Speaking recently on Barstool’s Pardon my Take podcast, Hayward admitted that there was a fiber of his being, a segment of his soul that was pulling for the Celtics to lose.

That part of the podcast was transcribed by NBC Sports Boston:

“I don’t think you’d be human if there wasn’t a part of you that was like, ‘I hope that we lose,'” Hayward said (it’s about at the 40-minute mark of the podcast).

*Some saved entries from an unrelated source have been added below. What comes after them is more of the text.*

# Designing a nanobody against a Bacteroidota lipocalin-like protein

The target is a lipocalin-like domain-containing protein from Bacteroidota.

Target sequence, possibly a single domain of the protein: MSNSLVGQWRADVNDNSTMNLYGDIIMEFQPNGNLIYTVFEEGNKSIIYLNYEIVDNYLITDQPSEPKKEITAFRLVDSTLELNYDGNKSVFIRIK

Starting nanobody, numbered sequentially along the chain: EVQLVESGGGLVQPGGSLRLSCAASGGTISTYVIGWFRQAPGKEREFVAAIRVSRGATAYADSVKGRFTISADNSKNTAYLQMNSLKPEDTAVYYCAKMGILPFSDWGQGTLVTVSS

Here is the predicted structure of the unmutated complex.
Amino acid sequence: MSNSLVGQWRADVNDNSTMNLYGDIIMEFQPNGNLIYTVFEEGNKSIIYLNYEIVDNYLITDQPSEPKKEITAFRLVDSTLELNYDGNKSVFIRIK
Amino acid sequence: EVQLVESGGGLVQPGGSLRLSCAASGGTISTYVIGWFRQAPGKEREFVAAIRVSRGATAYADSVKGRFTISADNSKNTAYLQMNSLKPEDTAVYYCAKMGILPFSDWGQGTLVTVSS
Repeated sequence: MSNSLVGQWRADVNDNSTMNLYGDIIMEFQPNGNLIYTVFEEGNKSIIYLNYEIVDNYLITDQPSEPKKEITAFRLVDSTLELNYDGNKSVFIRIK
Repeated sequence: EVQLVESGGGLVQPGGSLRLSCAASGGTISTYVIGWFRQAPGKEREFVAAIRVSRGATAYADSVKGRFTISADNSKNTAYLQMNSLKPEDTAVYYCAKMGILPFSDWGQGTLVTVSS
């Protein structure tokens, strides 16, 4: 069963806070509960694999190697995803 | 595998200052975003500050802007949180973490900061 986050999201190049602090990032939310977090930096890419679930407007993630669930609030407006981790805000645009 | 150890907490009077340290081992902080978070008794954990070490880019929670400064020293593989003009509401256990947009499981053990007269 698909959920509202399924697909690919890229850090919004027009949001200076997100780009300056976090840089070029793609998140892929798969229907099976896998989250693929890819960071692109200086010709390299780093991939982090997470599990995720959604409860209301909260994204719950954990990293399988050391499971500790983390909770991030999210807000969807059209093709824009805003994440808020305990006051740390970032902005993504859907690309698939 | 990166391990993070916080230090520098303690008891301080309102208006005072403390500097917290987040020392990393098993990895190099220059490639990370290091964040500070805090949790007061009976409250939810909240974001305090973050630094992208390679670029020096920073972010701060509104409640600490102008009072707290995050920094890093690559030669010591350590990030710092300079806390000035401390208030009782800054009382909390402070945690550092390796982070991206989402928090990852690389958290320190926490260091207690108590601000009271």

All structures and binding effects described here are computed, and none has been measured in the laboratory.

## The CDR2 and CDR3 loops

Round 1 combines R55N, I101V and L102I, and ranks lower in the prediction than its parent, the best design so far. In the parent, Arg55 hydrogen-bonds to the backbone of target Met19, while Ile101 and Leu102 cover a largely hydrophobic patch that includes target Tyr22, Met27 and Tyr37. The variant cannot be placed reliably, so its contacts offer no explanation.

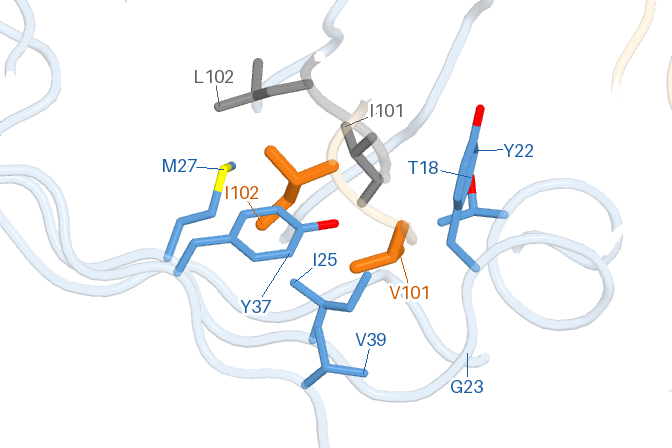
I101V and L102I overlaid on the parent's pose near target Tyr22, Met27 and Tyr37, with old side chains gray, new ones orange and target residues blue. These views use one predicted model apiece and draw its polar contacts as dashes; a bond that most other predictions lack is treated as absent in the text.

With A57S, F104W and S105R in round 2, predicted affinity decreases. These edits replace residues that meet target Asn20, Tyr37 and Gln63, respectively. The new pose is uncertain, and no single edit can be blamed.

“[Being irked at the team’s winning] happened, too, at the very beginning of the season,” he said. “Like, I got hurt, I think we lost our first two games, but then we went on like an 18 or 19 game win streak [Actually, it was 16]. And I was laying in bed like ‘Come on! What’s going on?’ There’s a part of me that’s like, ‘Dude, they are winning without me, what’s the deal?’ But then there’s another side of me that’s like, ‘Okay, this is why I came to Boston. We’re going to be good, we’re going to have a chance to win the whole thing.’ Rooting for them, these are your teammates.”

I personally don’t see what the big deal is, but you can imagine how well this would go over if Carson Wentz said it:

“Well, you know, I’m happy for Nick Foles, but I’d be fine if the Patriots won the Super Bowl. I’d like to be out there leading the team.”

It would be blasphemy. Sacrilege. Benedict Arnold bullshit. “Cut his ass!” would be the rallying cry of fake Philly tough guys from Secane to Southampton.

But I think Hayward is on to something here. I think it’s a very human thing to want a Boston team to lose.